私も思い起こせば、「うーむ、彼に解決できるかな?」と同時に「後で解決に手を貸してあげられるかな?」という、何と設計部長たる自分に対する「設計者としての技量」を推し量る局面でもありました。何が問題の根本なのか?それはそれは、なかなか私自身が試されるステージであったことを思い出します。

「修羅場ゴッコのプロデュース」としての場面はここから始まるのです。
修羅場とは、言わずと知れた問題解決のプロセス、そうですPDCAを必死で回しているプロセスです。

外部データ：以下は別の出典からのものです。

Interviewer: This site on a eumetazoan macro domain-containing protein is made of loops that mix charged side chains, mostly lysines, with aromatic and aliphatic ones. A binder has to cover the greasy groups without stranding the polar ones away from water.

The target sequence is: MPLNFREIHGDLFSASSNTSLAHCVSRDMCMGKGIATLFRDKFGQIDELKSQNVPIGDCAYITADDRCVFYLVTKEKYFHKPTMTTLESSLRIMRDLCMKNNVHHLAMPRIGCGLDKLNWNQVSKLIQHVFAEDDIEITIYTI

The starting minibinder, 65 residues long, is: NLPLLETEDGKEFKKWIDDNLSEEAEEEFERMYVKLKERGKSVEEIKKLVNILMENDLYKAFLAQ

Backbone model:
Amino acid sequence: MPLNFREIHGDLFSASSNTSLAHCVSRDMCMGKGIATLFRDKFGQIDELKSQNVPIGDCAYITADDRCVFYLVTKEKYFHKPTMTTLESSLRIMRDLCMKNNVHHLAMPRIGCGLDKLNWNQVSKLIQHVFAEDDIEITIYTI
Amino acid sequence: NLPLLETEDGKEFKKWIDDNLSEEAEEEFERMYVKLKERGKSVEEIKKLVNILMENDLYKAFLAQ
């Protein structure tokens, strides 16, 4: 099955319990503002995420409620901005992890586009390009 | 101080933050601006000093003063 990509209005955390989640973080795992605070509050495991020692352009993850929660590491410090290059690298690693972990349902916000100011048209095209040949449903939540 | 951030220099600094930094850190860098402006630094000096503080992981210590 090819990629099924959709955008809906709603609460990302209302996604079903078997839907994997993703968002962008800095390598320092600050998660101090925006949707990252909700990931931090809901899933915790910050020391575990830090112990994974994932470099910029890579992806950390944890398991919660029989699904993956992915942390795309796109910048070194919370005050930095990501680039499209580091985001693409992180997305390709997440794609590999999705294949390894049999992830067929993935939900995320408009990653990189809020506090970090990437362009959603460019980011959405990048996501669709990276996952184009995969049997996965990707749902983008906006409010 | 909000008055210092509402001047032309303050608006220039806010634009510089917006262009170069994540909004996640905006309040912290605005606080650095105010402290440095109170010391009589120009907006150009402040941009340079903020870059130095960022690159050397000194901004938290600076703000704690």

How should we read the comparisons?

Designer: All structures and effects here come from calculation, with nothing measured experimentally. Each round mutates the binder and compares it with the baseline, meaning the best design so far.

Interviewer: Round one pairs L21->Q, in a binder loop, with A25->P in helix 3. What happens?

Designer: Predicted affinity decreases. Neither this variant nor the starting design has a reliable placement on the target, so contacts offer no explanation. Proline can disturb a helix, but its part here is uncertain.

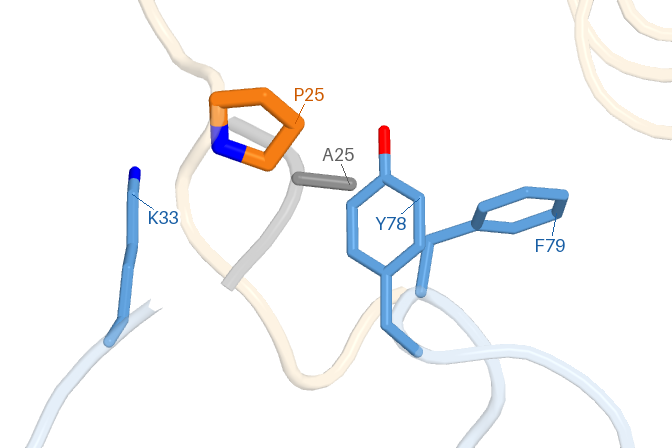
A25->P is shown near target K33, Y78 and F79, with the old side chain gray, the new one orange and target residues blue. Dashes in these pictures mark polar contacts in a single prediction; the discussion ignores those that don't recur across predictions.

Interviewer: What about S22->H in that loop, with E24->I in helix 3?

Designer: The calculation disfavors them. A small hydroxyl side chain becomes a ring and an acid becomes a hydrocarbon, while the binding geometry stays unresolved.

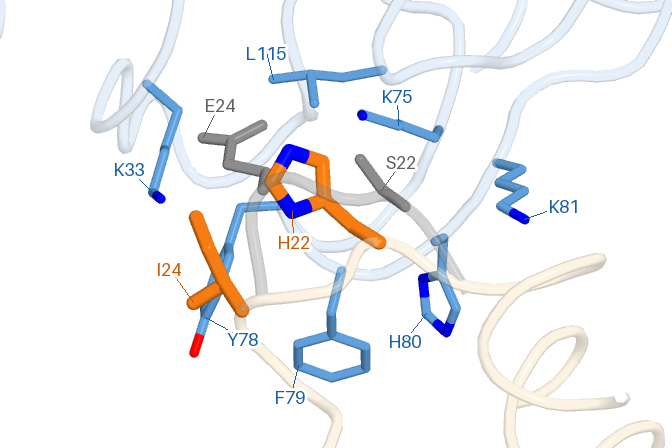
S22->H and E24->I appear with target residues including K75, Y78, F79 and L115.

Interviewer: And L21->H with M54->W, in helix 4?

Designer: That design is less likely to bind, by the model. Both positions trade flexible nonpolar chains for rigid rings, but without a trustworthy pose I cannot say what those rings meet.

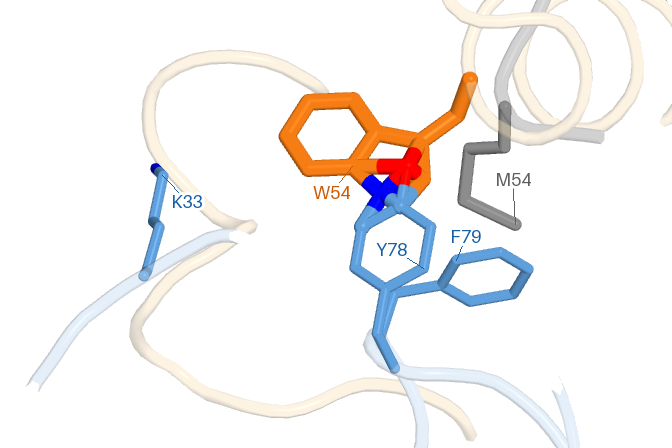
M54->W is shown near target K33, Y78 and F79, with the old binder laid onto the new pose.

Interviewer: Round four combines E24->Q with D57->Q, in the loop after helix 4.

寝ても覚めても「何がいけないんだ?どうするかー?」と死ぬほど考える。それも迫る納期と戦いながら。頭の中真っ白で視野狭窄に陥っている若い設計者に対し、もし、設計部長や先輩が「この辺りじゃないかー?」などと上手く解決の糸口を与えられれば最高です。正に地獄に仏です。同時に「何故そう見立てたのか」という解決への助言は一生の宝になるはずです。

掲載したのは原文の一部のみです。